» DESCRIPTION OF THE TASK:
Without omission or alteration, write out all of the data.

Start of LISTED RECORDS

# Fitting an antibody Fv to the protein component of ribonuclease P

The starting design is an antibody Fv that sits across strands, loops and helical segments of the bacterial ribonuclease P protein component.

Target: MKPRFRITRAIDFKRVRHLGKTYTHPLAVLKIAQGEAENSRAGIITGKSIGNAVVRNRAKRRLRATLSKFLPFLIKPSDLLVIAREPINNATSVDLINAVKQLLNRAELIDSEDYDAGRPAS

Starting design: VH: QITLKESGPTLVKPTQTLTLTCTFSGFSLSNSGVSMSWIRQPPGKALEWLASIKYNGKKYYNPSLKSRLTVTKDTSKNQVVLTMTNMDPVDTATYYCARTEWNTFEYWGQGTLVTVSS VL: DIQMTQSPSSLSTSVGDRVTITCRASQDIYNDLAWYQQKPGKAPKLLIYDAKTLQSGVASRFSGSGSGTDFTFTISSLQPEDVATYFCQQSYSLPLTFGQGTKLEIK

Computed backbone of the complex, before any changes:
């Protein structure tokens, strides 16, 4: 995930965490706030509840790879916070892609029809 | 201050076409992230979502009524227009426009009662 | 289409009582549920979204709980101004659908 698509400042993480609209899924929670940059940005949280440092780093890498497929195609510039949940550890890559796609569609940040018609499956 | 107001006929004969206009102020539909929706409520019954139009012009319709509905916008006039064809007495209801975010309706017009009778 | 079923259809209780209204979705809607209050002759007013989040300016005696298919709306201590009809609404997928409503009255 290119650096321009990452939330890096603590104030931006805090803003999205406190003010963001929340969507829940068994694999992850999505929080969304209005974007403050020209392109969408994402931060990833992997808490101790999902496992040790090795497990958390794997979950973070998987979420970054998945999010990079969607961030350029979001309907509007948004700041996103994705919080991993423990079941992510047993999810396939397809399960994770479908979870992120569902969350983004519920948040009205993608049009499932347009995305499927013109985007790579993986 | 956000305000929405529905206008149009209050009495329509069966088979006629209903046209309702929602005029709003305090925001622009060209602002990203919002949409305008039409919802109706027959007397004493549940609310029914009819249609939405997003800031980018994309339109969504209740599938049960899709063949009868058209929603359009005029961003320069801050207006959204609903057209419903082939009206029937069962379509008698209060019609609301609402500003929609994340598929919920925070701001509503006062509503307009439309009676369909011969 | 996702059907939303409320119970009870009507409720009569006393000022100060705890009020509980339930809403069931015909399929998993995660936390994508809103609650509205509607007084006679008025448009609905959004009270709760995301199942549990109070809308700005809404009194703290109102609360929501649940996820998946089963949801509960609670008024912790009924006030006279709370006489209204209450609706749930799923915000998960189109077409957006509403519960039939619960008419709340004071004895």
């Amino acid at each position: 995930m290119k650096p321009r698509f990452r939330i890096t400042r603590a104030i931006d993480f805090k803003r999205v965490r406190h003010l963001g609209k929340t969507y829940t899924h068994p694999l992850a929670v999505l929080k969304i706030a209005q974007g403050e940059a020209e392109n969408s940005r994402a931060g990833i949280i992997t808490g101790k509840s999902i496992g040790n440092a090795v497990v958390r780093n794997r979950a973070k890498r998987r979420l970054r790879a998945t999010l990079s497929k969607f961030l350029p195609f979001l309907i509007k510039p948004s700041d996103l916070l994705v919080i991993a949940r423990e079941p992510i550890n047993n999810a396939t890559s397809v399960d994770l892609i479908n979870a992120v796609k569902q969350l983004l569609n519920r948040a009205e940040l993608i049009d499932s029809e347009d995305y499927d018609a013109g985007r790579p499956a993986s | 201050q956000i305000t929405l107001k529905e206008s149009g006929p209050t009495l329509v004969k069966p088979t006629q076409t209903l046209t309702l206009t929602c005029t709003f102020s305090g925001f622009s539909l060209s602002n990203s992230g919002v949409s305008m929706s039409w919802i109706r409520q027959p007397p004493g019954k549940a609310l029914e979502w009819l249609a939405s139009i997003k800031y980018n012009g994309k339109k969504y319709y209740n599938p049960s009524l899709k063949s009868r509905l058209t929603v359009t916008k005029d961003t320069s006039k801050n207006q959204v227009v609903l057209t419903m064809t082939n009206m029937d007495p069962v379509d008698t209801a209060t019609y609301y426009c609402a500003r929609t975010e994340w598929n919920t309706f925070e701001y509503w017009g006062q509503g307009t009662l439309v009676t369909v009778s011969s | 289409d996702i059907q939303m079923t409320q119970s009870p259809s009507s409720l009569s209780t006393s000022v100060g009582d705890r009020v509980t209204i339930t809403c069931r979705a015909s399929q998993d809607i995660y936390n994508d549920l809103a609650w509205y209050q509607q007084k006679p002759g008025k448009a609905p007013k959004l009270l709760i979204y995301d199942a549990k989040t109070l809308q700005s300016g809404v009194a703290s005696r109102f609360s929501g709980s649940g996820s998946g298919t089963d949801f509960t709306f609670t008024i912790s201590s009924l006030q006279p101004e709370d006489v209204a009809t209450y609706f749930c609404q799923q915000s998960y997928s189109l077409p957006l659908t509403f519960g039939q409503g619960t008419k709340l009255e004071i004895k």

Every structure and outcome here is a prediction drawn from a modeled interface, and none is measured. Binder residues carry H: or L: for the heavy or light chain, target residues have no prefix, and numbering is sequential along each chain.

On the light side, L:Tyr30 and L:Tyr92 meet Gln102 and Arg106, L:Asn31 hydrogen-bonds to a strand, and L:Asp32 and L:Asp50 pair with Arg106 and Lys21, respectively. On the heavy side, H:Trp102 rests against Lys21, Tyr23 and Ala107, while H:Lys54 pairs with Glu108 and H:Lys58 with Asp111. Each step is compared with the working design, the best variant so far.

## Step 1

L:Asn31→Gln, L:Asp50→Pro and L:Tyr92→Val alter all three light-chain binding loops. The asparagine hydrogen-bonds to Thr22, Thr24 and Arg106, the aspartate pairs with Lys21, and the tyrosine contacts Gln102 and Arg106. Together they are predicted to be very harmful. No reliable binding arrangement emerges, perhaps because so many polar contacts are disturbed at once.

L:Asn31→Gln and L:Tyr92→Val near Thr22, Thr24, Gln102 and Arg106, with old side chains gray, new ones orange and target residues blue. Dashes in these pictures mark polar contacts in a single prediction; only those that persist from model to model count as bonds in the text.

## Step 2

End of LISTED RECORDS

» YOUR SOLUTION:
# Fitting an antibody Fv to the protein component of ribonuclease P

The starting design is an antibody Fv that sits across strands, loops and helical segments of the bacterial ribonuclease P protein component.

Target: MKPRFRITRAIDFKRVRHLGKTYTHPLAVLKIAQGEAENSRAGIITGKSIGNAVVRNRAKRRLRATLSKFLPFLIKPSDLLVIAREPINNATSVDLINAVKQLLNRAELIDSEDYDAGRPAS

Starting design: VH: QITLKESGPTLVKPTQTLTLTCTFSGFSLSNSGVSMSWIRQPPGKALEWLASIKYNGKKYYNPSLKSRLTVTKDTSKNQVVLTMTNMDPVDTATYYCARTEWNTFEYWGQGTLVTVSS VL: DIQMTQSPSSLSTSVGDRVTITCRASQDIYNDLAWYQQKPGKAPKLLIYDAKTLQSGVASRFSGSGSGTDFTFTISSLQPEDVATYFCQQSYSLPLTFGQGTKLEIK

Computed backbone of the complex, before any changes:
């Protein structure tokens, strides 16, 4: 995930965490706030509840790879916070892609029809 | 201050076409992230979502009524227009426009009662 | 289409009582549920979204709980101004659908 698509400042993480609209899924929670940059940005949280440092780093890498497929195609510039949940550890890559796609569609940040018609499956 | 107001006929004969206009102020539909929706409520019954139009012009319709509905916008006039064809007495209801975010309706017009009778 | 079923259809209780209204979705809607209050002759007013989040300016005696298919709306201590009809609404997928409503009255 290119650096321009990452939330890096603590104030931006805090803003999205406190003010963001929340969507829940068994694999992850999505929080969304209005974007403050020209392109969408994402931060990833992997808490101790999902496992040790090795497990958390794997979950973070998987979420970054998945999010990079969607961030350029979001309907509007948004700041996103994705919080991993423990079941992510047993999810396939397809399960994770479908979870992120569902969350983004519920948040009205993608049009499932347009995305499927013109985007790579993986 | 956000305000929405529905206008149009209050009495329509069966088979006629209903046209309702929602005029709003305090925001622009060209602002990203919002949409305008039409919802109706027959007397004493549940609310029914009819249609939405997003800031980018994309339109969504209740599938049960899709063949009868058209929603359009005029961003320069801050207006959204609903057209419903082939009206029937069962379509008698209060019609609301609402500003929609994340598929919920925070701001509503006062509503307009439309009676369909011969 | 996702059907939303409320119970009870009507409720009569006393000022100060705890009020509980339930809403069931015909399929998993995660936390994508809103609650509205509607007084006679008025448009609905959004009270709760995301199942549990109070809308700005809404009194703290109102609360929501649940996820998946089963949801509960609670008024912790009924006030006279709370006489209204209450609706749930799923915000998960189109077409957006509403519960039939619960008419709340004071004895």
């Amino acid at each position: 995930m290119k650096p321009r698509f990452r939330i890096t400042r603590a104030i931006d993480f805090k803003r999205v965490r406190h003010l963001g609209k929340t969507y829940t899924h068994p694999l992850a929670v999505l929080k969304i706030a209005q974007g403050e940059a020209e392109n969408s940005r994402a931060g990833i949280i992997t808490g101790k509840s999902i496992g040790n440092a090795v497990v958390r780093n794997r979950a973070k890498r998987r979420l970054r790879a998945t999010l990079s497929k969607f961030l350029p195609f979001l309907i509007k510039p948004s700041d996103l916070l994705v919080i991993a949940r423990e079941p992510i550890n047993n999810a396939t890559s397809v399960d994770l892609i479908n979870a992120v796609k569902q969350l983004l569609n519920r948040a009205e940040l993608i049009d499932s029809e347009d995305y499927d018609a013109g985007r790579p499956a993986s | 201050q956000i305000t929405l107001k529905e206008s149009g006929p209050t009495l329509v004969k069966p088979t006629q076409t209903l046209t309702l206009t929602c005029t709003f102020s305090g925001f622009s539909l060209s602002n990203s992230g919002v949409s305008m929706s039409w919802i109706r409520q027959p007397p004493g019954k549940a609310l029914e979502w009819l249609a939405s139009i997003k800031y980018n012009g994309k339109k969504y319709y209740n599938p049960s009524l899709k063949s009868r509905l058209t929603v359009t916008k005029d961003t320069s006039k801050n207006q959204v227009v609903l057209t419903m064809t082939n009206m029937d007495p069962v379509d008698t209801a209060t019609y609301y426009c609402a500003r929609t975010e994340w598929n919920t309706f925070e701001y509503w017009g006062q509503g307009t009662l439309v009676t369909v009778s011969s | 289409d996702i059907q939303m079923t409320q119970s009870p259809s009507s409720l009569s209780t006393s000022v100060g009582d705890r009020v509980t209204i339930t809403c069931r979705a015909s399929q998993d809607i995660y936390n994508d549920l809103a609650w509205y209050q509607q007084k006679p002759g008025k448009a609905p007013k959004l009270l709760i979204y995301d199942a549990k989040t109070l809308q700005s300016g809404v009194a703290s005696r109102f609360s929501g709980s649940g996820s998946g298919t089963d949801f509960t709306f609670t008024i912790s201590s009924l006030q006279p101004e709370d006489v209204a009809t209450y609706f749930c609404q799923q915000s998960y997928s189109l077409p957006l659908t509403f519960g039939q409503g619960t008419k709340l009255e004071i004895k």

Every structure and outcome here is a prediction drawn from a modeled interface, and none is measured. Binder residues carry H: or L: for the heavy or light chain, target residues have no prefix, and numbering is sequential along each chain.

On the light side, L:Tyr30 and L:Tyr92 meet Gln102 and Arg106, L:Asn31 hydrogen-bonds to a strand, and L:Asp32 and L:Asp50 pair with Arg106 and Lys21, respectively. On the heavy side, H:Trp102 rests against Lys21, Tyr23 and Ala107, while H:Lys54 pairs with Glu108 and H:Lys58 with Asp111. Each step is compared with the working design, the best variant so far.

## Step 1

L:Asn31→Gln, L:Asp50→Pro and L:Tyr92→Val alter all three light-chain binding loops. The asparagine hydrogen-bonds to Thr22, Thr24 and Arg106, the aspartate pairs with Lys21, and the tyrosine contacts Gln102 and Arg106. Together they are predicted to be very harmful. No reliable binding arrangement emerges, perhaps because so many polar contacts are disturbed at once.

L:Asn31→Gln and L:Tyr92→Val near Thr22, Thr24, Gln102 and Arg106, with old side chains gray, new ones orange and target residues blue. Dashes in these pictures mark polar contacts in a single prediction; only those that persist from model to model count as bonds in the text.

## Step 2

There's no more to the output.